One of the most difficult parts of unlearning — or even learning! — can be feeling so overwhelmed by a large, perhaps emotionally draining, task. The best way to handle feelings of overwhelm is to break down the problem into small steps. Make a list of small things you can do to move forward in the unlearning process. Unlearning things is hard work, so don’t get discouraged if it doesn’t happen overnight. The best way to make lasting progress is actually to start slow and keep moving forward at a gradual pace. Spend some time right now listing out ways that you might be able to start unlearning right now. For example, some steps to unlearn a habit of smoking might include: research how others have quit smoking, buy an anti-smoking patch, ask friends and family to hold you accountable, find a healthy habit to replace the bad one, etc.
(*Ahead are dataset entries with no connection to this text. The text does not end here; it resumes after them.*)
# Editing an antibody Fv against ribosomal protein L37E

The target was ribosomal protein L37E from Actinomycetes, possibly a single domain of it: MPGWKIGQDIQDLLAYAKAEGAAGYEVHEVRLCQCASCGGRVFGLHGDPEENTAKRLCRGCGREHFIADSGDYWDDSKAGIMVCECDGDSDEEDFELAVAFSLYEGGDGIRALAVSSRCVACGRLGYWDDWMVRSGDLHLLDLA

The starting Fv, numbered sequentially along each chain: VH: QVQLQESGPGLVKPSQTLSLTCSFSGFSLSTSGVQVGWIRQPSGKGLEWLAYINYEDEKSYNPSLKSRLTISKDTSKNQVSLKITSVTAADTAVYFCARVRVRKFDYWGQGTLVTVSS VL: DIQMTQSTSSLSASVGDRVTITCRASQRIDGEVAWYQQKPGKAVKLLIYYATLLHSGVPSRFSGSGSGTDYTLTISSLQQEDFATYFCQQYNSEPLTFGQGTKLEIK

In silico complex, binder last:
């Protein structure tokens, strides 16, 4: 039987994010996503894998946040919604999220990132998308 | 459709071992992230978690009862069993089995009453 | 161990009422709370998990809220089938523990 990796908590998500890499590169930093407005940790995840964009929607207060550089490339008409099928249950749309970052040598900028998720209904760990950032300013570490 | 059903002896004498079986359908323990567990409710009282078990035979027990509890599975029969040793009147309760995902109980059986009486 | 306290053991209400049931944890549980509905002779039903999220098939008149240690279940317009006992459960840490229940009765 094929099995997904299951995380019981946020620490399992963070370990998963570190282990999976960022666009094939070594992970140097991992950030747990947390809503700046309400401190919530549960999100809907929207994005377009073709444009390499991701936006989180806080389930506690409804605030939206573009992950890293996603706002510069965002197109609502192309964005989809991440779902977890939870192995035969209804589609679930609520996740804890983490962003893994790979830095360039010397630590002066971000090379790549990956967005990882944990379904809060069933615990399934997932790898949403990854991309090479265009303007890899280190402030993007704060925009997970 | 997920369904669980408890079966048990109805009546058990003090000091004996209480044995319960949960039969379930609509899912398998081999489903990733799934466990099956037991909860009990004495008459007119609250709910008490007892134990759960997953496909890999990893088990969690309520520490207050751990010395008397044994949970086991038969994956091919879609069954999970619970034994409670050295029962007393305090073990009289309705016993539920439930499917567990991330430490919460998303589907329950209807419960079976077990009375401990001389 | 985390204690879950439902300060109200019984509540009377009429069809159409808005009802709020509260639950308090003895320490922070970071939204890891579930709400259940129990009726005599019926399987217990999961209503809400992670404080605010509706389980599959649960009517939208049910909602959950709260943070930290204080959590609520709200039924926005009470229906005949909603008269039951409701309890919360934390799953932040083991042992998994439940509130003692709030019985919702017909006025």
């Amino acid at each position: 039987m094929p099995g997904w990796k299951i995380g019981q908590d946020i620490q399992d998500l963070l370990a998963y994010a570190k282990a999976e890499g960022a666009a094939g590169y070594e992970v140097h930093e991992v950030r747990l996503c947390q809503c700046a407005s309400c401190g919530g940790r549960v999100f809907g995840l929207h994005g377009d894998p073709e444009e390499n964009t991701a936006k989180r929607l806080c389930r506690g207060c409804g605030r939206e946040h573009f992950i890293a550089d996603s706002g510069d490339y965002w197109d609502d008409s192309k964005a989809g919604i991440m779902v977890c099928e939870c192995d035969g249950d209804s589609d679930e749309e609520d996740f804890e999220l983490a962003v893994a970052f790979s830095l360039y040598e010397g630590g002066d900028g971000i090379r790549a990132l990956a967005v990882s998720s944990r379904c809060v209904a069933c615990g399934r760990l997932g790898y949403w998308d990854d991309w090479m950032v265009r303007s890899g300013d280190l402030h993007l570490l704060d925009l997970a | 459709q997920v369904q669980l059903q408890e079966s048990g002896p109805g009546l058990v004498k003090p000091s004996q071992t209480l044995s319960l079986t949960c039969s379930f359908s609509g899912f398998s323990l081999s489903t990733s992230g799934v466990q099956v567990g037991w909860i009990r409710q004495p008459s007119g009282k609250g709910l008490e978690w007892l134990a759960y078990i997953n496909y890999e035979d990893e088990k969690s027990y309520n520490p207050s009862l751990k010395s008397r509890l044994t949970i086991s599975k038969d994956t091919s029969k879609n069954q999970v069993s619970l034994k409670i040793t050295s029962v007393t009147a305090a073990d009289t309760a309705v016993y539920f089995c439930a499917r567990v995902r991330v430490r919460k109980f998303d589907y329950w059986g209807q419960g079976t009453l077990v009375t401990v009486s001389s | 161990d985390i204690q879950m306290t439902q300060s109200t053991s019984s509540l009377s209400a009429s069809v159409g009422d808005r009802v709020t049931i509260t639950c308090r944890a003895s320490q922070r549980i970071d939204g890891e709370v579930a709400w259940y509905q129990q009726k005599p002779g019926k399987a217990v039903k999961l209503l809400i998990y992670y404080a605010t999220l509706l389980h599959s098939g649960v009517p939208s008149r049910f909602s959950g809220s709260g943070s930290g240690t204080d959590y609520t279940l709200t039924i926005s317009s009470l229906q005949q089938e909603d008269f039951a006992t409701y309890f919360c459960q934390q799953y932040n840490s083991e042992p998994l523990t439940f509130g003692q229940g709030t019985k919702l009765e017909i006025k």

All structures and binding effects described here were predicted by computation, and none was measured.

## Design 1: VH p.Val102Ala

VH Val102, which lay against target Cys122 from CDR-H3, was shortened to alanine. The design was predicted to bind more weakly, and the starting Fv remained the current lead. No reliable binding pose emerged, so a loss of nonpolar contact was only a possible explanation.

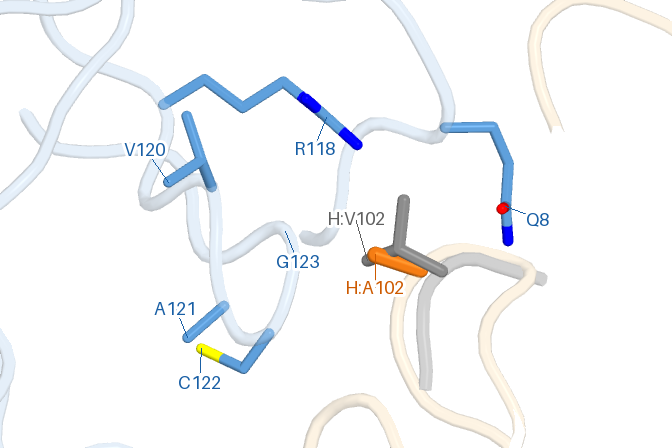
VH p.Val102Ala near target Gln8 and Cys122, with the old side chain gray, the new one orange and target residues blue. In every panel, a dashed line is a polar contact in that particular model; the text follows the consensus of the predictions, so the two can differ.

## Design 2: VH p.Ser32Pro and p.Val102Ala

Once you’re making small, positive steps in the right direction, it’s time to identify what triggers you to engage in what you’re trying to unlearn. While you’re going about your day, pay attention to what makes you want to return to what you’re trying to change. Do certain situations make you feel more anxious and lead you to negative thinking? Do certain people make you want to take up a habit you’re trying to quit? Do you find yourself reacting when faced with certain emotions? Paying attention to what triggers you to behave or think a particular way is crucial for making positive unlearning progress. Once you’re aware of these triggers, you can either avoid them completely or figure out ways to cope in those situations so you’re less likely to return to old habits or patterns.
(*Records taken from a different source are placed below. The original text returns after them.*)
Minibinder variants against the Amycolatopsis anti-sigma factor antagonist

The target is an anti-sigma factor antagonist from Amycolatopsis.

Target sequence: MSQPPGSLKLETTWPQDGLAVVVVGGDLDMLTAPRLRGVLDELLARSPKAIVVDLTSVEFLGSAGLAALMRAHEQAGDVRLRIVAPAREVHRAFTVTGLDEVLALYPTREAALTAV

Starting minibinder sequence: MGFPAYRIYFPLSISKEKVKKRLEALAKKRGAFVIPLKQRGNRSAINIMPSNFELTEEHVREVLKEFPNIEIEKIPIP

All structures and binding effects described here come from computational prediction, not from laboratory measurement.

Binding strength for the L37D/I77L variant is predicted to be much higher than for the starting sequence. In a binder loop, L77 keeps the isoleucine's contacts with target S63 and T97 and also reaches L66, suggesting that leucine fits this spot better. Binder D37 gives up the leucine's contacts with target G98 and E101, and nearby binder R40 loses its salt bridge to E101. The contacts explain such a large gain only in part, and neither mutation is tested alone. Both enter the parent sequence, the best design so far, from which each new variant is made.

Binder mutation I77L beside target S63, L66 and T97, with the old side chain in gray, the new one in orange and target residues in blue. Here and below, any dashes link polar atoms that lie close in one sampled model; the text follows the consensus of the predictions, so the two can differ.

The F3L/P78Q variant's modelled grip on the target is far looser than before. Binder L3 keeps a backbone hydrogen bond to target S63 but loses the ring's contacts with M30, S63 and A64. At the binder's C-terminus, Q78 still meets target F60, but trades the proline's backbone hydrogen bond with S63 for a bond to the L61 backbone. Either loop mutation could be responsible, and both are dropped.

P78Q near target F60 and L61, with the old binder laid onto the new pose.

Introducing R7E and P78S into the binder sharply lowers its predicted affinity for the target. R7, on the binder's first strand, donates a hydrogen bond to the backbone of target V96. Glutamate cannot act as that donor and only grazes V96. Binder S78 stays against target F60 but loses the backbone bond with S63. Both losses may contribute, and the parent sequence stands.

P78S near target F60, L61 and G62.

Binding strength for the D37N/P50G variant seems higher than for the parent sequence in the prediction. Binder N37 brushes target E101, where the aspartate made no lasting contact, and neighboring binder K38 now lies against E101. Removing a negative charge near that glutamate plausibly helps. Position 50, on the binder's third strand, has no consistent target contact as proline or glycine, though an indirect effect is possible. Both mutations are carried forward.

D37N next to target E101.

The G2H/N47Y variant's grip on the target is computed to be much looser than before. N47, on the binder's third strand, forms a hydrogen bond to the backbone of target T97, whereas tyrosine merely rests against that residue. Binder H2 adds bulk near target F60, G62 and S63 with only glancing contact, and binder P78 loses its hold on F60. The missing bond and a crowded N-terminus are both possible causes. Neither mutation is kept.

One of the most positive things you can do for yourself when trying to unlearn something is offer yourself rewards whenever you make positive progress. Every time you resist doing that which you wish not to do, treat yourself. A treat might be something as simple as looking in the mirror and saying, “Good job, not doing X! You should be proud!” or it could be something like treating yourself to a new book, taking a day off from work to go to the spa, or planning a vacation. Whatever works as a reward for you, use it to reinforce your own positive behavior. Unlearning stuff is hard work and you deserve recognition!
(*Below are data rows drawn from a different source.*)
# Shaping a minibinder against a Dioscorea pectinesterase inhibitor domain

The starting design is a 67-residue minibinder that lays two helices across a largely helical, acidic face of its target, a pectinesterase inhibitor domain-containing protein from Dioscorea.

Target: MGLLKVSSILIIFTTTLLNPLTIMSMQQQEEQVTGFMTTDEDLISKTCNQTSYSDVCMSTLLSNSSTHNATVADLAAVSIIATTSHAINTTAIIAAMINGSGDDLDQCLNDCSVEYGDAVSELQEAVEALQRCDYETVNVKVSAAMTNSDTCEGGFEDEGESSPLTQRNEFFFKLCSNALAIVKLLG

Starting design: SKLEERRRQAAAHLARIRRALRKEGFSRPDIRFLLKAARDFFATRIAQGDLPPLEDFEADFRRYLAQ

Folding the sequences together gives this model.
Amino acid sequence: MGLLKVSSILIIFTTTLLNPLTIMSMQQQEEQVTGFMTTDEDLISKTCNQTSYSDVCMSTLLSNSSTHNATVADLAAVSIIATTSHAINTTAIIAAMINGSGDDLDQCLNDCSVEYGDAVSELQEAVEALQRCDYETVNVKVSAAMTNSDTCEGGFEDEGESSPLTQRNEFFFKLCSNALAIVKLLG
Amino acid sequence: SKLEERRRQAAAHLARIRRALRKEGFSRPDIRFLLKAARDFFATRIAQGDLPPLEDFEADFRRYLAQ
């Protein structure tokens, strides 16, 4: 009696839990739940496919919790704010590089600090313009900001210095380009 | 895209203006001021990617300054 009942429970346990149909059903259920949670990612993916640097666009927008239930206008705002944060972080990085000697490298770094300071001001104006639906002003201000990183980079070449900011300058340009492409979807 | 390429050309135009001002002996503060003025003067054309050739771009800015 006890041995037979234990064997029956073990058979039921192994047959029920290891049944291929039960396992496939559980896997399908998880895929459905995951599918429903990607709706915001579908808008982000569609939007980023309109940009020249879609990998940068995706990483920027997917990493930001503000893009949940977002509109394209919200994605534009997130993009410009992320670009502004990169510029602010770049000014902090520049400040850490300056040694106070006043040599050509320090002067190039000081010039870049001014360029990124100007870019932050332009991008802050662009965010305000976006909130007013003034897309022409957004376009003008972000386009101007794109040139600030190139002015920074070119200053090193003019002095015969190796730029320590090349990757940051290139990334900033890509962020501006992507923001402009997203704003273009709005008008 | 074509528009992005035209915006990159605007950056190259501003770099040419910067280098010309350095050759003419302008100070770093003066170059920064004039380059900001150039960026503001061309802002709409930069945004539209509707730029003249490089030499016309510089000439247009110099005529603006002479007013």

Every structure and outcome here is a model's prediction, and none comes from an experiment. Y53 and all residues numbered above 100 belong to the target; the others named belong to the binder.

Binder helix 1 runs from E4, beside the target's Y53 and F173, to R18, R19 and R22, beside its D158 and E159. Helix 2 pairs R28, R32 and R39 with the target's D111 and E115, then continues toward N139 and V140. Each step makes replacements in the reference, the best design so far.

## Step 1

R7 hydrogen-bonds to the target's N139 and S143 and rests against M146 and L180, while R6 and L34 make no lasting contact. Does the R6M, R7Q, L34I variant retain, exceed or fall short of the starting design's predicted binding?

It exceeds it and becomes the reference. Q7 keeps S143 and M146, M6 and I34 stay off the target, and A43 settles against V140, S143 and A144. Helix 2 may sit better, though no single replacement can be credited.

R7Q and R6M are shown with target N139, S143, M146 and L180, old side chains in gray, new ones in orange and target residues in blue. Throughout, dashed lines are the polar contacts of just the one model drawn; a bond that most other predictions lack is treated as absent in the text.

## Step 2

The act of unlearning won’t come easily, but that doesn’t mean the effort isn’t worth it. As the quote above says, I really do believe that so much growth and transformation can come not just from learning new things, but from riding our lives of the things, habits, mindsets, and people that are no longer working for us. In many cases, unlearning needs to happen because these things are bringing negativity into our lives, but in some cases, it needs to happen simply because we have outgrown these elements. Whatever the reason, unlearning can have a powerful (and positive!) impact on your life, and I highly recommend giving these five steps a try to get started on transformation.

Comments (2)

  1. Hi Dani
    I loved reading this blog today and it resonated massively for me. I have found that problems or difficulties that we encounter in the present are often linked to our experiences or conditioning in the past. Transformation starts to happen when we unlearn and let go of these unhealed wounds, that we tend to hold on to over the years. This has been a very empowering process for me. Thanks once again for a great reminder!
    All the best

  2. Hi Dani:
    I really enjoyed reading this post. I have got some serious homework to do 🙂 Its true what was said….it is easier to learn something new than it is to unlearn something you have already learned. Thank you for sharing.